Download or read book A Dictionary of British and Irish Travellers in Italy 1701 1800 written by John Ingamells and published by Yale University Press. This book was released on 1997-01-01 with total page 1136 pages. Available in PDF, EPUB and Kindle. Book excerpt: This dictionary identifies over 6000 British and Irish travellers who toured in Italy in the 18th century. Compiled from the archive accumulted by Sir Brinsley Ford, it provides brief formal biographies of these travellers, their Italian itineries and selective accounts of their experiences.
Download or read book Cities and the Grand Tour written by Rosemary Sweet and published by Cambridge University Press. This book was released on 2012-10-04 with total page 343 pages. Available in PDF, EPUB and Kindle. Book excerpt: A fascinating study of how British travellers experienced, described and represented the cities they visited on the Grand Tour.
Download or read book Proceedings American Philosophical Society vol 107 no 4 1963 written by and published by American Philosophical Society. This book was released on with total page 100 pages. Available in PDF, EPUB and Kindle. Book excerpt:
Download or read book Relics dreams voyages written by Peter Davidson and published by Manchester University Press. This book was released on 2024-07-30 with total page 409 pages. Available in PDF, EPUB and Kindle. Book excerpt: Relics, dreams, voyages is a closely focused sequence of studies of worldwide connections in all the arts in the baroque period. Drawing on original research in libraries, collections, and archives in five countries, and in as many languages, this book draws many astonishing, unfamiliar and beautiful texts, things and events, into a cartography of the secret and strange patterns of baroque cultures worldwide. The visual arts are examined across a wide temporal and geographical span, and many subversive iconographies are decoded: at the French and English courts, in remote Scotland, in Nagasaki, in Valladolid. This books offers a new, extraordinary cultural geography of the baroque world, opening doors to many rich and strange cultural artefacts, from 'China to Peru.'
Download or read book The Story of the Country House written by Clive Aslet and published by Yale University Press. This book was released on 2021-09-14 with total page 256 pages. Available in PDF, EPUB and Kindle.
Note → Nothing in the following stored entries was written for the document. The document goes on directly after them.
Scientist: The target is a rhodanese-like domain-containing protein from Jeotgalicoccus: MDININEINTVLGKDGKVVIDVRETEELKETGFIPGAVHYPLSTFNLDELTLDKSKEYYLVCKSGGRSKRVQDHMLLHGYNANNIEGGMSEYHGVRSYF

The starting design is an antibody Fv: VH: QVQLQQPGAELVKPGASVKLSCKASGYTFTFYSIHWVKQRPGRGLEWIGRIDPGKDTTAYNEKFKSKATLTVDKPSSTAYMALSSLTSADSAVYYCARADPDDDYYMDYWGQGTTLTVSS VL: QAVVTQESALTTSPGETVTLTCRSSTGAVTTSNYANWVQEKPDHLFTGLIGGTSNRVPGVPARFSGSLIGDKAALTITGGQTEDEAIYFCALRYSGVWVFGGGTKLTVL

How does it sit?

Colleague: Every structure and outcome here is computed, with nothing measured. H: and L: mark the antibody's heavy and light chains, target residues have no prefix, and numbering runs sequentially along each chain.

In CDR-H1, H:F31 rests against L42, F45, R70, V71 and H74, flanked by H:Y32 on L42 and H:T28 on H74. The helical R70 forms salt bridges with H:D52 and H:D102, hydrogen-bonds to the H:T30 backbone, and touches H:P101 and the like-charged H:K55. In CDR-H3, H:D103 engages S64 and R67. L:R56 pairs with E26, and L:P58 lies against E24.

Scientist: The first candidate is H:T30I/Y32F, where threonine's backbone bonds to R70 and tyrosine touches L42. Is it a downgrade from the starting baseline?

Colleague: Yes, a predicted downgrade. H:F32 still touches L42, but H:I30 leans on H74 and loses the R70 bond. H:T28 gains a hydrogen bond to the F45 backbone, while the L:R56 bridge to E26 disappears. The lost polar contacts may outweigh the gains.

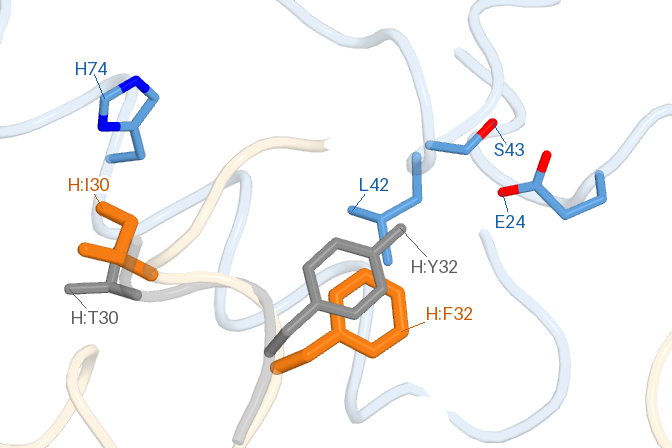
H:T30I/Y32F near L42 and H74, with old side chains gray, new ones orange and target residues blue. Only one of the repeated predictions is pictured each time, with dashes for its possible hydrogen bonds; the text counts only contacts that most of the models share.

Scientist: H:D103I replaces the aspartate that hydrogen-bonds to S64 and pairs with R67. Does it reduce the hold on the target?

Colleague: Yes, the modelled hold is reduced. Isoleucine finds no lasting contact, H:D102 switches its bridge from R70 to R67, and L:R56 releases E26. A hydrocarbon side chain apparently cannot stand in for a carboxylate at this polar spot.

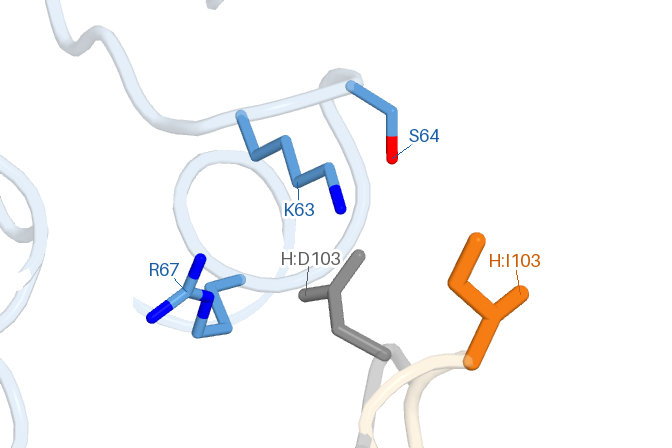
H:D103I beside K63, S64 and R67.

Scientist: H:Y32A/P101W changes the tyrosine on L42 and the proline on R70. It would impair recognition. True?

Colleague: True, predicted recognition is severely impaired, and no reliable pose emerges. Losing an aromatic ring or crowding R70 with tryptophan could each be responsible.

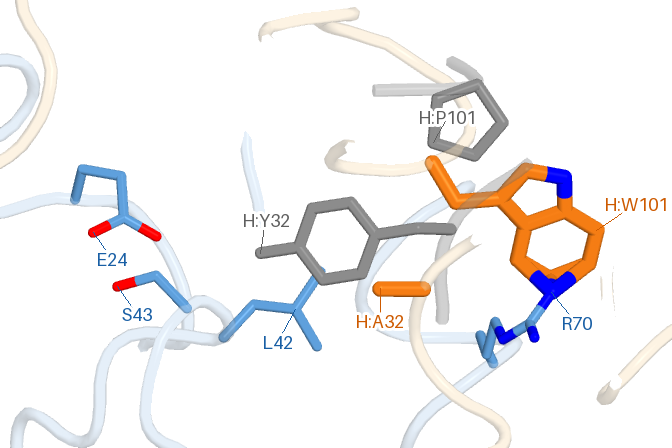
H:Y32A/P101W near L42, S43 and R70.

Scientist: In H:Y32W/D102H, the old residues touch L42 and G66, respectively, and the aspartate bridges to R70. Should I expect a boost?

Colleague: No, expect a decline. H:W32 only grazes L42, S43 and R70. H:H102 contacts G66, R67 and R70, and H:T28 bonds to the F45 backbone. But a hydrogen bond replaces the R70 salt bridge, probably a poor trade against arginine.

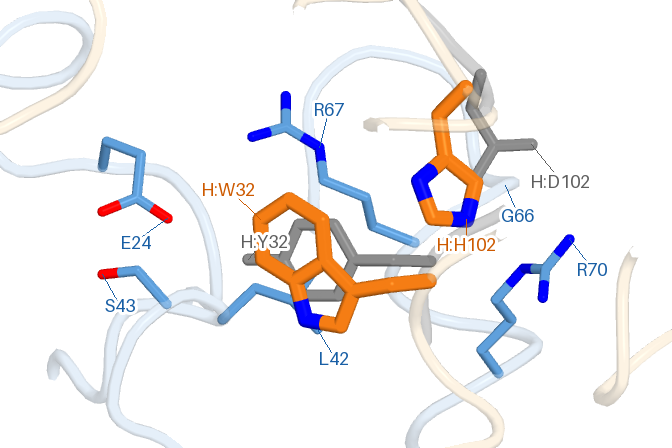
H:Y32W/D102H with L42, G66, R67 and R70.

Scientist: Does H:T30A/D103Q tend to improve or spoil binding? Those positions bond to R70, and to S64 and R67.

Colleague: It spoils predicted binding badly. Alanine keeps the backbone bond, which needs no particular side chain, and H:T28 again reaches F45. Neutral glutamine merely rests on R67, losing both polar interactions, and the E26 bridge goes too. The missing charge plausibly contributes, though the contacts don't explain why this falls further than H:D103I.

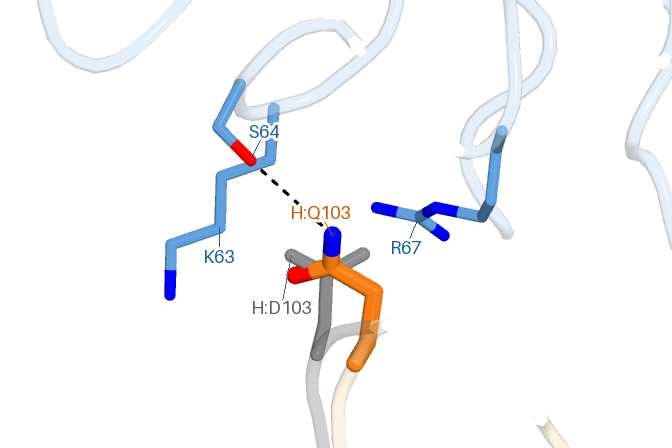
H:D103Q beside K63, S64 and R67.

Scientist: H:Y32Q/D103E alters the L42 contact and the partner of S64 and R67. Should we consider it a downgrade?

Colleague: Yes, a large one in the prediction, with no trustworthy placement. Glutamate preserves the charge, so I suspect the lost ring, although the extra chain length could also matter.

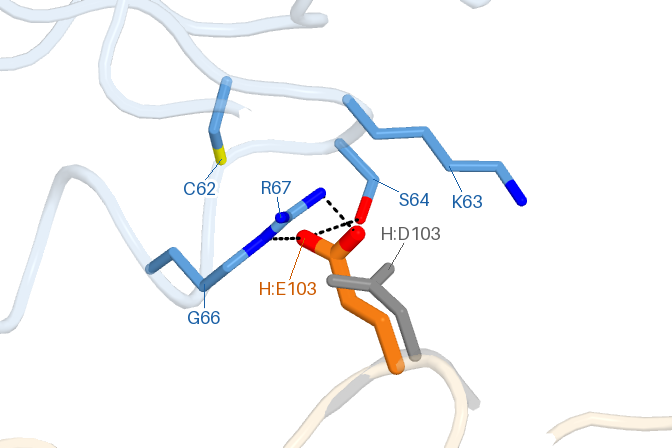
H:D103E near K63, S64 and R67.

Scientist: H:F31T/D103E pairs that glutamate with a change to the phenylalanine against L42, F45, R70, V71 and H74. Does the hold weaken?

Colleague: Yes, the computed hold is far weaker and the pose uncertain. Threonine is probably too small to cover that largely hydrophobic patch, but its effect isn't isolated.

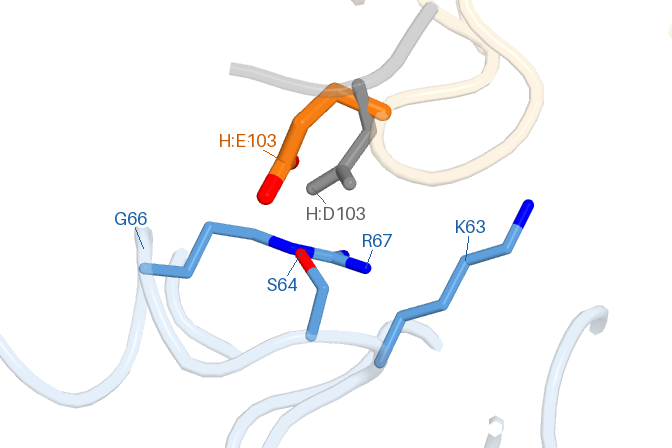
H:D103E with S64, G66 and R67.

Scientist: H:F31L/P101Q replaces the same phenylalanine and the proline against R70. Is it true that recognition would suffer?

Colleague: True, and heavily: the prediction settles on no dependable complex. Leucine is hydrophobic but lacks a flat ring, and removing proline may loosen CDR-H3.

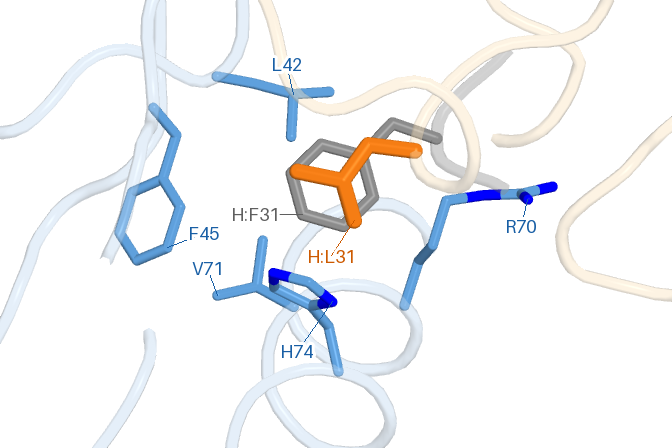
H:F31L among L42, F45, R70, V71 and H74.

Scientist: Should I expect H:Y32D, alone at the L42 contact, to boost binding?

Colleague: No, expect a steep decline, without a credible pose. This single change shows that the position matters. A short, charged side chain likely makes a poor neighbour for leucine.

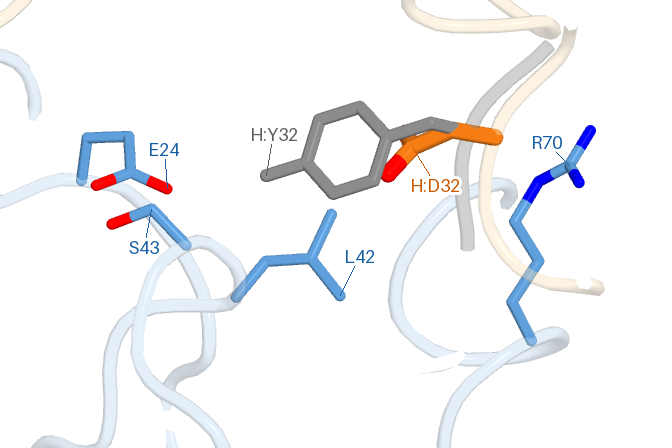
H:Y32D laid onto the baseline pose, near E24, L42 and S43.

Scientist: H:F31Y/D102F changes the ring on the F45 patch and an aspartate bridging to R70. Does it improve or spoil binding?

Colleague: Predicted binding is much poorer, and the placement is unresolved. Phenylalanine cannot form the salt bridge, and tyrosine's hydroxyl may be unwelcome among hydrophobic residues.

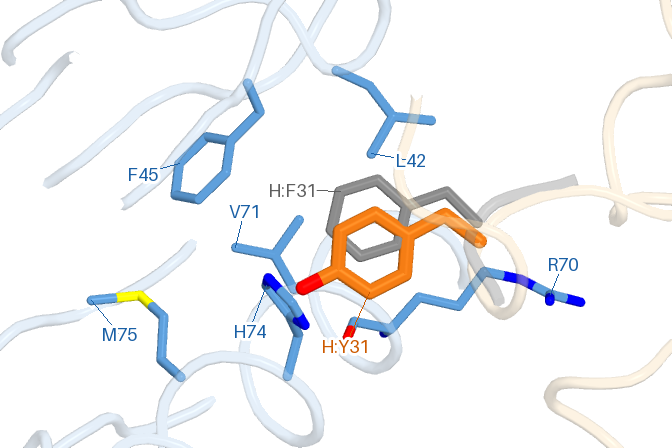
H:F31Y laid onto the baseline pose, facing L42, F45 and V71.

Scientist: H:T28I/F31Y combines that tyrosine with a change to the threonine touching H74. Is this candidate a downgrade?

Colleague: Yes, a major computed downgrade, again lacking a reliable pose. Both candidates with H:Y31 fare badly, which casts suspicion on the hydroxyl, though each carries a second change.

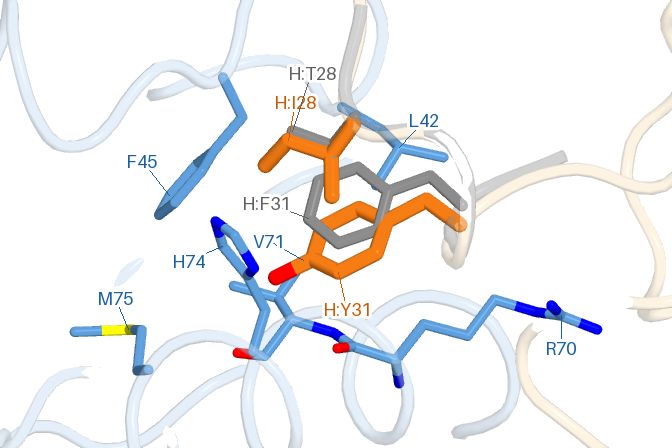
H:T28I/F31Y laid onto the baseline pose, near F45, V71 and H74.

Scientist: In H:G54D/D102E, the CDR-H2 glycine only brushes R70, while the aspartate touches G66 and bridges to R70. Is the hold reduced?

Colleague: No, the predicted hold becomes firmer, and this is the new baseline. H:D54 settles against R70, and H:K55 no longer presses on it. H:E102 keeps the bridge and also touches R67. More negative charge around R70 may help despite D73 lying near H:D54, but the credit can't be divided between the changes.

Book excerpt: The fascinating story of the evolution of the country house in Britain, from its Roman precursors to the present The Story of the Country House is an authoritative and vivid account of the British country house, exploring how they have evolved with the changing political and economic landscape. Clive Aslet reveals the captivating stories behind individual houses, their architects, and occupants, and paints a vivid picture of the wider context in which the country house in Britain flourished and subsequently fell into decline before enjoying a renaissance in the twenty-first century. The genesis, style, and purpose of architectural masterpieces such as Hardwick Hall, Hatfield House, and Chatsworth are explored, alongside the numerous country houses lost to war and economic decline. We also meet a cavalcade of characters, owners with all their dynastic obsessions and diverse sources of wealth, and architects such as Inigo Jones, Sir John Vanbrugh, Robert Adam, Sir John Soane and A.W.N. Pugin, who dazzled or in some cases outraged their contemporaries. The Story of the Country House takes a fresh look at this enduringly popular building type, exploring why it continues to hold such fascination for us today.